PROBLEM REQUIREMENTS: Among the lines below, count those with "beside". Give the total alone.

RECORDS TO USE:
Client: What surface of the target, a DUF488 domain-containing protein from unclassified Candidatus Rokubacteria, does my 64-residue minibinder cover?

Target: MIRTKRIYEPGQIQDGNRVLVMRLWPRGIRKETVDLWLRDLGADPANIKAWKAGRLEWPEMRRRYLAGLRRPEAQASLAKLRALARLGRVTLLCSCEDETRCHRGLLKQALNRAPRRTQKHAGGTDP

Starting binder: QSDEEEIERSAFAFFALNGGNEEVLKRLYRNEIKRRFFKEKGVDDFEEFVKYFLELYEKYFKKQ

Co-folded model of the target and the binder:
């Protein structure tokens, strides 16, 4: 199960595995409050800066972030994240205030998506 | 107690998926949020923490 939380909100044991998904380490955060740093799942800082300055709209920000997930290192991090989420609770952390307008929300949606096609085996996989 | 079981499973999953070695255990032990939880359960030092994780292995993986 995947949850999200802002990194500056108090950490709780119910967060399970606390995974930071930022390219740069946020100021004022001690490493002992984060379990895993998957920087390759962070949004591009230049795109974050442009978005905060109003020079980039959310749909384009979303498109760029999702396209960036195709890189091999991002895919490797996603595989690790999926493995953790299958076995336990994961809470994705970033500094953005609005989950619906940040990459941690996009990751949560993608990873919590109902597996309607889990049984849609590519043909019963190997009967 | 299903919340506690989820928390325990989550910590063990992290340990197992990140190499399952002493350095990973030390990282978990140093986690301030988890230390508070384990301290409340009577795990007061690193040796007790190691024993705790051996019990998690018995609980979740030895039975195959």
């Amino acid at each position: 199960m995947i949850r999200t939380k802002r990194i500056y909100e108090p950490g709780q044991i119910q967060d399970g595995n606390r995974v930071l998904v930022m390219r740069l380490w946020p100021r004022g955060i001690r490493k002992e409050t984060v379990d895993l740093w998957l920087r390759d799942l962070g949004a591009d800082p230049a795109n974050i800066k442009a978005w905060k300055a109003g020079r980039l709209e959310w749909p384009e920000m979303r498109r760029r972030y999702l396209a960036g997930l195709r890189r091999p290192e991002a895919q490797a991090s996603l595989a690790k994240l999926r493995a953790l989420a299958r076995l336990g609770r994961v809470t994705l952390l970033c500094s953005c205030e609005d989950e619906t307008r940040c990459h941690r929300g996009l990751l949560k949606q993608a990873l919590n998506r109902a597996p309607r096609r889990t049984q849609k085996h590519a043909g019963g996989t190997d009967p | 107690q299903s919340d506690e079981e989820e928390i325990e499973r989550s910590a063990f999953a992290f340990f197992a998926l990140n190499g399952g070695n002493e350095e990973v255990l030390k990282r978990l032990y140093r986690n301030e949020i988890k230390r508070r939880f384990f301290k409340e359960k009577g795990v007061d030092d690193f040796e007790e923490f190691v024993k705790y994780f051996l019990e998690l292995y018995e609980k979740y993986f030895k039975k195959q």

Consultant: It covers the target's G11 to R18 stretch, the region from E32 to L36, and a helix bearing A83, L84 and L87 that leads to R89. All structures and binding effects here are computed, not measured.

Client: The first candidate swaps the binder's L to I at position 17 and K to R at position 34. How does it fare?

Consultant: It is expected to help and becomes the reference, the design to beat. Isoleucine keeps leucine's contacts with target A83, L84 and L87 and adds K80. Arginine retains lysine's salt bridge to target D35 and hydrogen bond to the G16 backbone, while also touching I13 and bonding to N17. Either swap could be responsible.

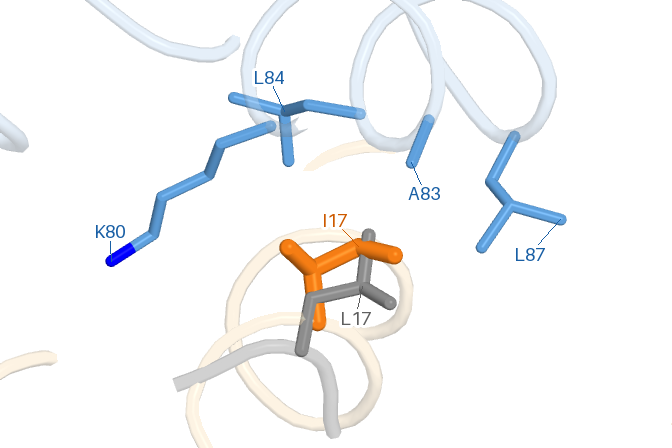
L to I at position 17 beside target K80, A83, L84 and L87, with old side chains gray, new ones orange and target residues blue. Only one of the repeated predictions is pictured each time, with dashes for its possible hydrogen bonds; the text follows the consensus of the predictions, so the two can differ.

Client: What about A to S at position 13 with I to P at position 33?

--

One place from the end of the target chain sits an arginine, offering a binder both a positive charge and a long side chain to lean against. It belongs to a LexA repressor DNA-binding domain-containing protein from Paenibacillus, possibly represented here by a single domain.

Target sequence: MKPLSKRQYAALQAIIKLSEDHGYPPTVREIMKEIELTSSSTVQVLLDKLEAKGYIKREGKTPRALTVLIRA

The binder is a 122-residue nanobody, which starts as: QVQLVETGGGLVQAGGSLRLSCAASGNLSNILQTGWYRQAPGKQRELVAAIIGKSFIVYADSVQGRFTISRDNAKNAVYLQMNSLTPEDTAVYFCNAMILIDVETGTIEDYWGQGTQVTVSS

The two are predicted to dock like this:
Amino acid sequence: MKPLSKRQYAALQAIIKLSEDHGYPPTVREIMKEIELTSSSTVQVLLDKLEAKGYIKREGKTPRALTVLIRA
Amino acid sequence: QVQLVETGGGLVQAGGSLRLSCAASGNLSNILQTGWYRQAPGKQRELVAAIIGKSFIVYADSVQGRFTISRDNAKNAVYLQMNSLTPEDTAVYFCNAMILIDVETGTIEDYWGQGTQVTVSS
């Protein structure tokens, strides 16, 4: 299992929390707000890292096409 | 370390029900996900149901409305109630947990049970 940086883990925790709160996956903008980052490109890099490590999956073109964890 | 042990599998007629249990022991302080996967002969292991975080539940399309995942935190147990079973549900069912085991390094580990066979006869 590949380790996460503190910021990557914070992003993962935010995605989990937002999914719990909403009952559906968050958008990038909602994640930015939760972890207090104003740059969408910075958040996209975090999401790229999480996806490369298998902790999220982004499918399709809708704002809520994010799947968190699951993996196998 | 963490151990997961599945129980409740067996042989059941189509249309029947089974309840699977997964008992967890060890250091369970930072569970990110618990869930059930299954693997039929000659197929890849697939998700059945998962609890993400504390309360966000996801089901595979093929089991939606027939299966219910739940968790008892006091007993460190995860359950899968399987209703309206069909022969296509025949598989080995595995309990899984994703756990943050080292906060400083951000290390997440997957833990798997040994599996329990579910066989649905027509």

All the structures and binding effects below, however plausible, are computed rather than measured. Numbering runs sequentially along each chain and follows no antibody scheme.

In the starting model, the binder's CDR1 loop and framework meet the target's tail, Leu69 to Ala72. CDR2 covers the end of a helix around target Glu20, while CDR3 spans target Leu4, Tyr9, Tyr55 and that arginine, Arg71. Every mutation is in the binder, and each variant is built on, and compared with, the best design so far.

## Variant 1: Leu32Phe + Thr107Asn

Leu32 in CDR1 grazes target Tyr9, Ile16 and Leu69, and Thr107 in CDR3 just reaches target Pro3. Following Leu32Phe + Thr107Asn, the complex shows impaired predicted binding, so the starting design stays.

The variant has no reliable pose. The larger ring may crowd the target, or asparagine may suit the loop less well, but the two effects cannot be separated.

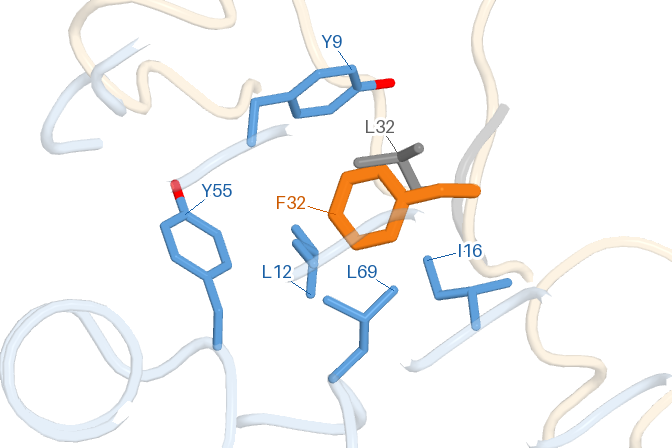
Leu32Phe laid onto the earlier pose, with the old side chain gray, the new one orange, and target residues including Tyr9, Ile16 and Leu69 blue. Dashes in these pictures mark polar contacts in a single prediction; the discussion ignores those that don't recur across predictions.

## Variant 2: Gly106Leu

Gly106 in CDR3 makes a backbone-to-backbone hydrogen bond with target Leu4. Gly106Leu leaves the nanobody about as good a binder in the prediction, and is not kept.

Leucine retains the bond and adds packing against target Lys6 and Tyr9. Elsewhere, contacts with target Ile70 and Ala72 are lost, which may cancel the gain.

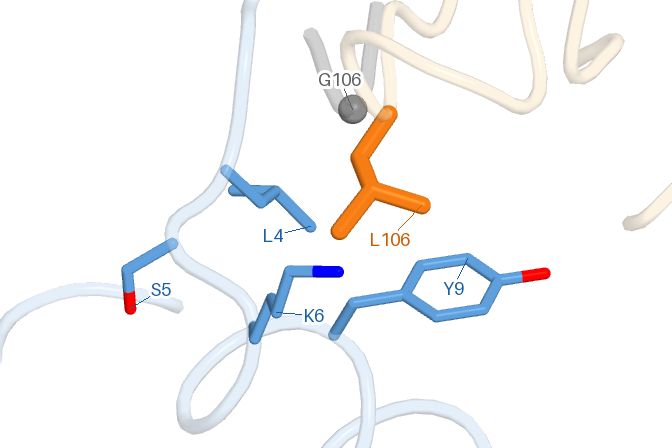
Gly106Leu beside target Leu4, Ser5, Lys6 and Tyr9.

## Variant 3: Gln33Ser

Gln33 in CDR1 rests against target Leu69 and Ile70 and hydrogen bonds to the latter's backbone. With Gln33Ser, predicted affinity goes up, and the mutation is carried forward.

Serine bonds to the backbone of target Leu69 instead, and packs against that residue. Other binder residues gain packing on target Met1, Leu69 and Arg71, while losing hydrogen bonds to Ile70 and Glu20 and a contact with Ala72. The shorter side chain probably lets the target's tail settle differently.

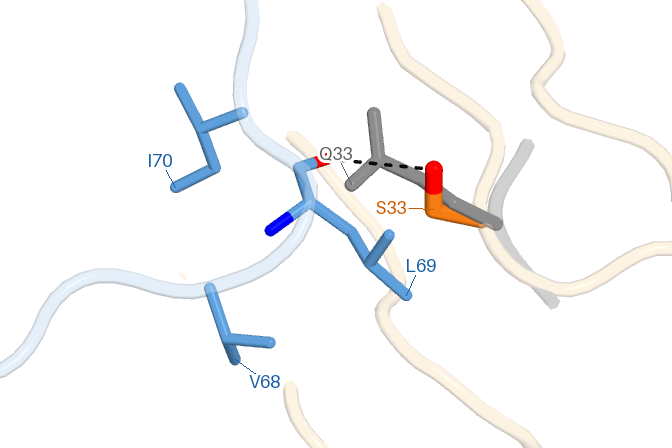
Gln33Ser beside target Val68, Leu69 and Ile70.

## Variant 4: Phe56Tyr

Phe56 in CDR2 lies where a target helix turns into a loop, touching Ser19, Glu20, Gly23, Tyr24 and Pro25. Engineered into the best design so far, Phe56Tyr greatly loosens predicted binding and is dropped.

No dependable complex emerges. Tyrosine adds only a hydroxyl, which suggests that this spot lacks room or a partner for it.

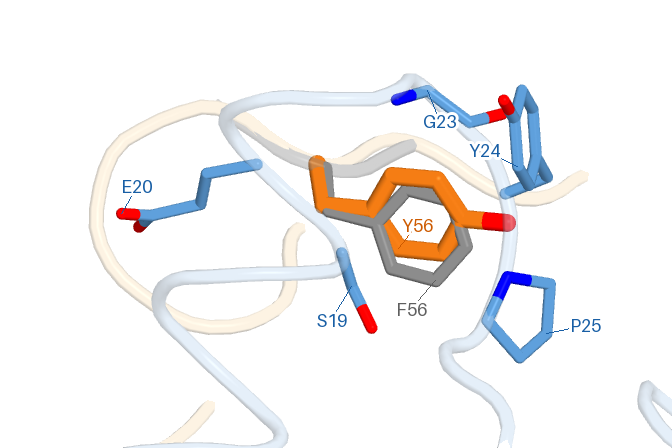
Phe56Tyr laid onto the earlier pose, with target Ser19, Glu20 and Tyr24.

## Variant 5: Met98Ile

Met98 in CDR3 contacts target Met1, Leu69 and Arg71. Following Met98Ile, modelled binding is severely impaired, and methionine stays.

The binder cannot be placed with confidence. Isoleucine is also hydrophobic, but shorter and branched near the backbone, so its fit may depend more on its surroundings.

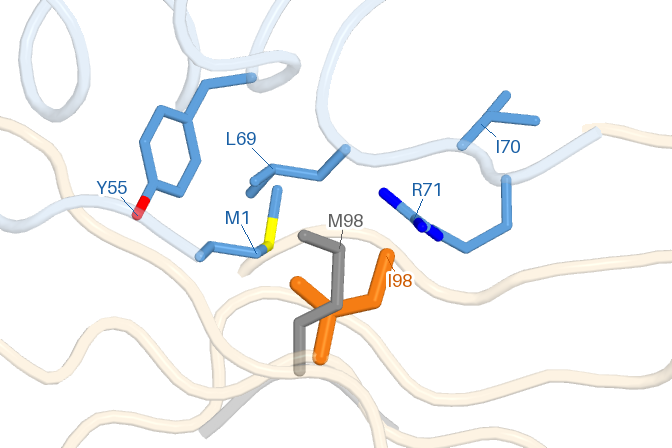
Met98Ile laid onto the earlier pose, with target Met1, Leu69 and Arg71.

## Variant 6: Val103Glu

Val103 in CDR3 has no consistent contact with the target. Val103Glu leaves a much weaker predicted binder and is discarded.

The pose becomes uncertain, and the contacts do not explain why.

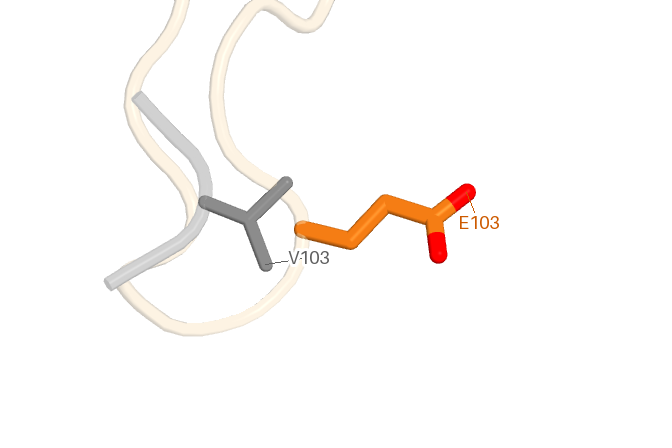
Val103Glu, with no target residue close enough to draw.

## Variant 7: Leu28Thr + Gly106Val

OUTPUT FOR THIS TASK: 3